Collected data:
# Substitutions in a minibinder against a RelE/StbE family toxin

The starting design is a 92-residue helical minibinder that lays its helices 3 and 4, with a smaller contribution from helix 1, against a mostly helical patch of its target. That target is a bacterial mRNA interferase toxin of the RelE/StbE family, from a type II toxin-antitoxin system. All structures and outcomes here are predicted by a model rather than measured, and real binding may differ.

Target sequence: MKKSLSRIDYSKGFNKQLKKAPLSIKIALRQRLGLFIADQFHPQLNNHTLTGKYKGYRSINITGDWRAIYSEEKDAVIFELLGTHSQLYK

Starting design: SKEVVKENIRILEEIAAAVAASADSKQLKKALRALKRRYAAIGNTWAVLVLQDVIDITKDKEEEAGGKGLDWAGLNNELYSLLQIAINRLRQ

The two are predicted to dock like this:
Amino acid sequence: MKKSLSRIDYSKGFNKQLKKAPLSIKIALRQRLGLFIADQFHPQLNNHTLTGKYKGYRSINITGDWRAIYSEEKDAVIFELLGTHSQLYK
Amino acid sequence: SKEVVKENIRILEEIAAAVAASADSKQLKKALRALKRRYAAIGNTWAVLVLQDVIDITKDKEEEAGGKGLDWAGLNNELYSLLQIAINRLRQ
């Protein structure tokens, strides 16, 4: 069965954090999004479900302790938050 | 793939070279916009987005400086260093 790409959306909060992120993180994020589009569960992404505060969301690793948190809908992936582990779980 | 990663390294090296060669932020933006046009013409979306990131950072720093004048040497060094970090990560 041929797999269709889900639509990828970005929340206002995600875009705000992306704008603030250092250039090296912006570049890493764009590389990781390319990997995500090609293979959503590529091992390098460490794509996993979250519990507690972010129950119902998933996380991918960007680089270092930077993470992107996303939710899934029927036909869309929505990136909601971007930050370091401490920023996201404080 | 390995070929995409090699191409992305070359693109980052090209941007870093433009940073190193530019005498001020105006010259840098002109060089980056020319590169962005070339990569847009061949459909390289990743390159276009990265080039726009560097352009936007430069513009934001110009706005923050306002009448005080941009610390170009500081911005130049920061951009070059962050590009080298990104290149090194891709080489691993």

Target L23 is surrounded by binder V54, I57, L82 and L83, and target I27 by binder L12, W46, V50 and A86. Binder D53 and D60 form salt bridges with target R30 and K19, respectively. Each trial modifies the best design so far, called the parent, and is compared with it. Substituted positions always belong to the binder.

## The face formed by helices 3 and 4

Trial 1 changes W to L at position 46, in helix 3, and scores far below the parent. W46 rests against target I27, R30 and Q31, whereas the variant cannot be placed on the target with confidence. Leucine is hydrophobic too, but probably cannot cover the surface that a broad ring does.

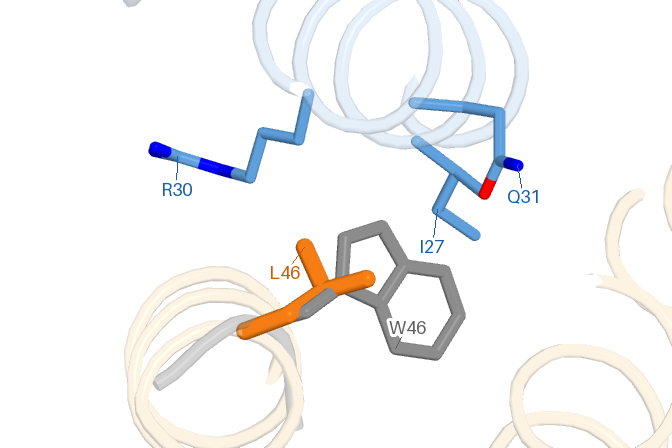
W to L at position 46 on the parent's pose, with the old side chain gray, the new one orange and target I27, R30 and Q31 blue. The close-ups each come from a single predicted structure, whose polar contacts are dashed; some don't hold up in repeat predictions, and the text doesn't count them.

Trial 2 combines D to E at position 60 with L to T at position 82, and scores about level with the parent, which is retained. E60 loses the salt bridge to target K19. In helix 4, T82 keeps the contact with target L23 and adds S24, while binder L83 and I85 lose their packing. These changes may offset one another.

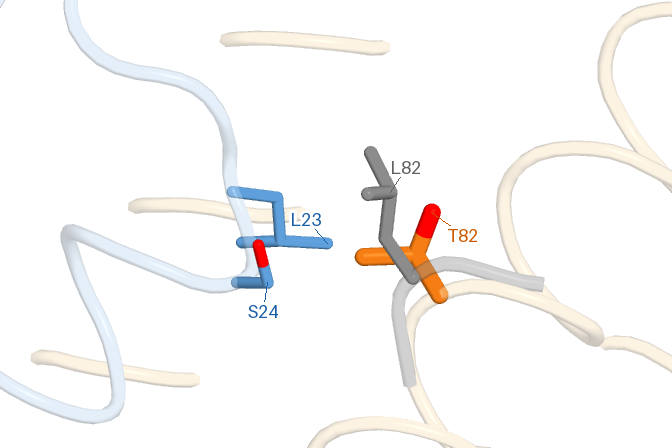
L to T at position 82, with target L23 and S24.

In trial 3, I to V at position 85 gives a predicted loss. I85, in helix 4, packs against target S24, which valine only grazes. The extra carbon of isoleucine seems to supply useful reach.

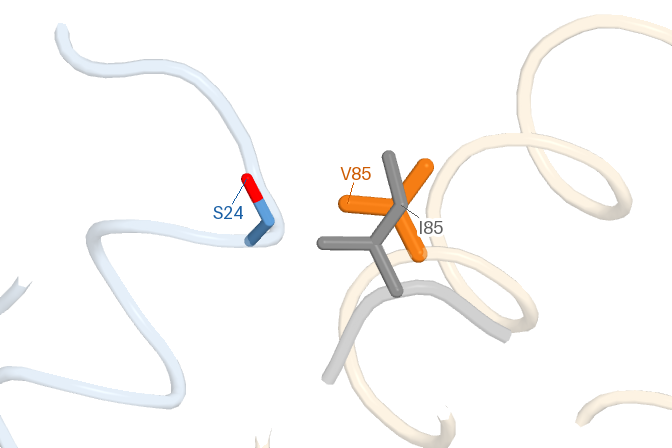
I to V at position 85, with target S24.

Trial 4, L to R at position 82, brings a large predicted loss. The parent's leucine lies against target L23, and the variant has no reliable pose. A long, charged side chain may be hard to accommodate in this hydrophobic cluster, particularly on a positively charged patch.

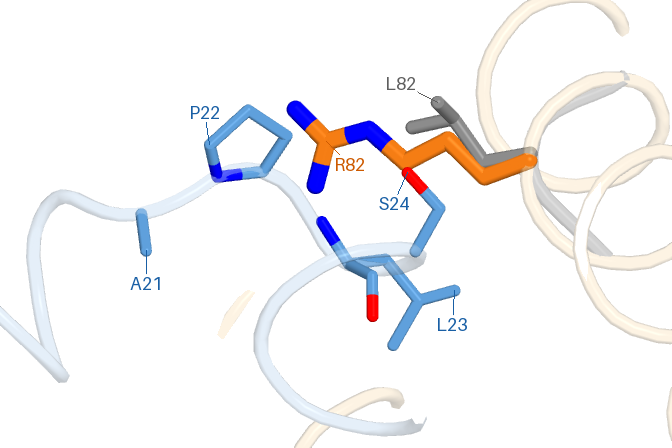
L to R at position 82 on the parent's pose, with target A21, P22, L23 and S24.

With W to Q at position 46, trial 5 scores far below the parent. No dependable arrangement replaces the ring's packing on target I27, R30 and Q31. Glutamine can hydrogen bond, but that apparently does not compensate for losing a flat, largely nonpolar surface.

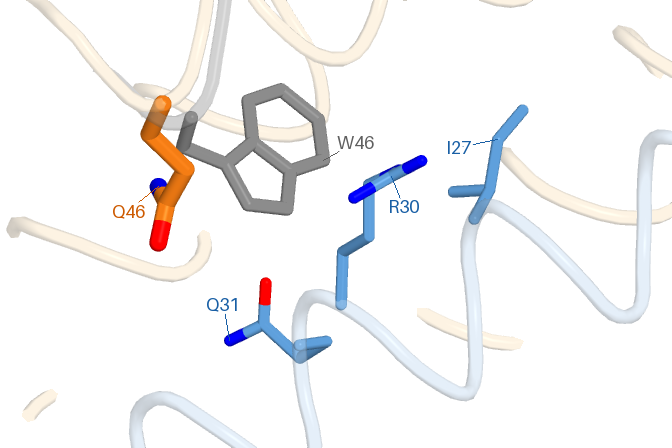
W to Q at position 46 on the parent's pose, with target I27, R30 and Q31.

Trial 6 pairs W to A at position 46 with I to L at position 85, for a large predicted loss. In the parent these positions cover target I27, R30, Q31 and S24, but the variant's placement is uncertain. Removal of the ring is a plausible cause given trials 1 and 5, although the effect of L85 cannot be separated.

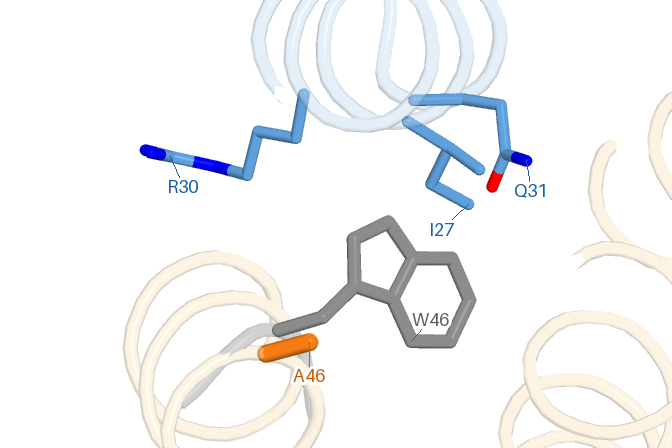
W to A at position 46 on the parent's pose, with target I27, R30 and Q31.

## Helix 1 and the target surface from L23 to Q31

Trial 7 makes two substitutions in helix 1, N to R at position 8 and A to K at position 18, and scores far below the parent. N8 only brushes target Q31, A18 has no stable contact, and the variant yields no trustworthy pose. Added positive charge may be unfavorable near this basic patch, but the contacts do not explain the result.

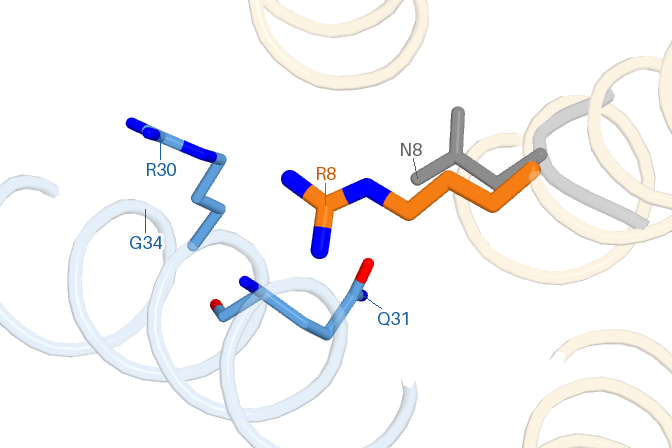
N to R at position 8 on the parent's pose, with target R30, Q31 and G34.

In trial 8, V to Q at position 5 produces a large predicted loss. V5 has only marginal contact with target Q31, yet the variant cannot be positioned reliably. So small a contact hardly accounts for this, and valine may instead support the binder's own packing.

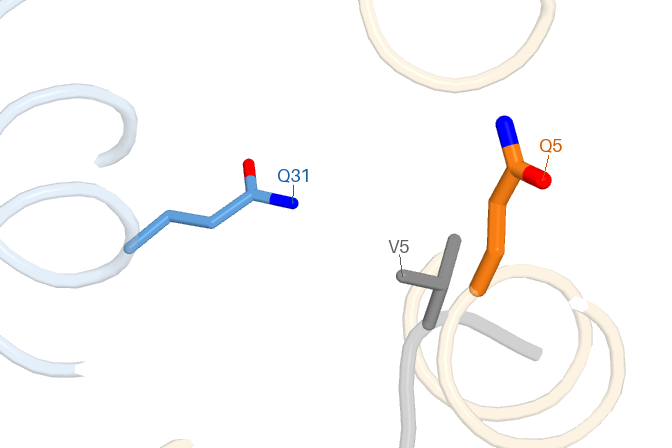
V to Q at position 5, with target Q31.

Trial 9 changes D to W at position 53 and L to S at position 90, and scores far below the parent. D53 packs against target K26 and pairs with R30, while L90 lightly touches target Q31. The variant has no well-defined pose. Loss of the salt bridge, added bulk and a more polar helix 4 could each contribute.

#### ASSIGNED TASK:
Each line above must be set down exactly, though no picture should be carried over.

#### RESULT OF THE EXERCISE:
# Substitutions in a minibinder against a RelE/StbE family toxin

The starting design is a 92-residue helical minibinder that lays its helices 3 and 4, with a smaller contribution from helix 1, against a mostly helical patch of its target. That target is a bacterial mRNA interferase toxin of the RelE/StbE family, from a type II toxin-antitoxin system. All structures and outcomes here are predicted by a model rather than measured, and real binding may differ.

Target sequence: MKKSLSRIDYSKGFNKQLKKAPLSIKIALRQRLGLFIADQFHPQLNNHTLTGKYKGYRSINITGDWRAIYSEEKDAVIFELLGTHSQLYK

Starting design: SKEVVKENIRILEEIAAAVAASADSKQLKKALRALKRRYAAIGNTWAVLVLQDVIDITKDKEEEAGGKGLDWAGLNNELYSLLQIAINRLRQ

The two are predicted to dock like this:
Amino acid sequence: MKKSLSRIDYSKGFNKQLKKAPLSIKIALRQRLGLFIADQFHPQLNNHTLTGKYKGYRSINITGDWRAIYSEEKDAVIFELLGTHSQLYK
Amino acid sequence: SKEVVKENIRILEEIAAAVAASADSKQLKKALRALKRRYAAIGNTWAVLVLQDVIDITKDKEEEAGGKGLDWAGLNNELYSLLQIAINRLRQ
């Protein structure tokens, strides 16, 4: 069965954090999004479900302790938050 | 793939070279916009987005400086260093 790409959306909060992120993180994020589009569960992404505060969301690793948190809908992936582990779980 | 990663390294090296060669932020933006046009013409979306990131950072720093004048040497060094970090990560 041929797999269709889900639509990828970005929340206002995600875009705000992306704008603030250092250039090296912006570049890493764009590389990781390319990997995500090609293979959503590529091992390098460490794509996993979250519990507690972010129950119902998933996380991918960007680089270092930077993470992107996303939710899934029927036909869309929505990136909601971007930050370091401490920023996201404080 | 390995070929995409090699191409992305070359693109980052090209941007870093433009940073190193530019005498001020105006010259840098002109060089980056020319590169962005070339990569847009061949459909390289990743390159276009990265080039726009560097352009936007430069513009934001110009706005923050306002009448005080941009610390170009500081911005130049920061951009070059962050590009080298990104290149090194891709080489691993």

Target L23 is surrounded by binder V54, I57, L82 and L83, and target I27 by binder L12, W46, V50 and A86. Binder D53 and D60 form salt bridges with target R30 and K19, respectively. Each trial modifies the best design so far, called the parent, and is compared with it. Substituted positions always belong to the binder.

## The face formed by helices 3 and 4

Trial 1 changes W to L at position 46, in helix 3, and scores far below the parent. W46 rests against target I27, R30 and Q31, whereas the variant cannot be placed on the target with confidence. Leucine is hydrophobic too, but probably cannot cover the surface that a broad ring does.

W to L at position 46 on the parent's pose, with the old side chain gray, the new one orange and target I27, R30 and Q31 blue. The close-ups each come from a single predicted structure, whose polar contacts are dashed; some don't hold up in repeat predictions, and the text doesn't count them.

Trial 2 combines D to E at position 60 with L to T at position 82, and scores about level with the parent, which is retained. E60 loses the salt bridge to target K19. In helix 4, T82 keeps the contact with target L23 and adds S24, while binder L83 and I85 lose their packing. These changes may offset one another.

L to T at position 82, with target L23 and S24.

In trial 3, I to V at position 85 gives a predicted loss. I85, in helix 4, packs against target S24, which valine only grazes. The extra carbon of isoleucine seems to supply useful reach.

I to V at position 85, with target S24.

Trial 4, L to R at position 82, brings a large predicted loss. The parent's leucine lies against target L23, and the variant has no reliable pose. A long, charged side chain may be hard to accommodate in this hydrophobic cluster, particularly on a positively charged patch.

L to R at position 82 on the parent's pose, with target A21, P22, L23 and S24.

With W to Q at position 46, trial 5 scores far below the parent. No dependable arrangement replaces the ring's packing on target I27, R30 and Q31. Glutamine can hydrogen bond, but that apparently does not compensate for losing a flat, largely nonpolar surface.

W to Q at position 46 on the parent's pose, with target I27, R30 and Q31.

Trial 6 pairs W to A at position 46 with I to L at position 85, for a large predicted loss. In the parent these positions cover target I27, R30, Q31 and S24, but the variant's placement is uncertain. Removal of the ring is a plausible cause given trials 1 and 5, although the effect of L85 cannot be separated.

W to A at position 46 on the parent's pose, with target I27, R30 and Q31.

## Helix 1 and the target surface from L23 to Q31

Trial 7 makes two substitutions in helix 1, N to R at position 8 and A to K at position 18, and scores far below the parent. N8 only brushes target Q31, A18 has no stable contact, and the variant yields no trustworthy pose. Added positive charge may be unfavorable near this basic patch, but the contacts do not explain the result.

N to R at position 8 on the parent's pose, with target R30, Q31 and G34.

In trial 8, V to Q at position 5 produces a large predicted loss. V5 has only marginal contact with target Q31, yet the variant cannot be positioned reliably. So small a contact hardly accounts for this, and valine may instead support the binder's own packing.

V to Q at position 5, with target Q31.

Trial 9 changes D to W at position 53 and L to S at position 90, and scores far below the parent. D53 packs against target K26 and pairs with R30, while L90 lightly touches target Q31. The variant has no well-defined pose. Loss of the salt bridge, added bulk and a more polar helix 4 could each contribute.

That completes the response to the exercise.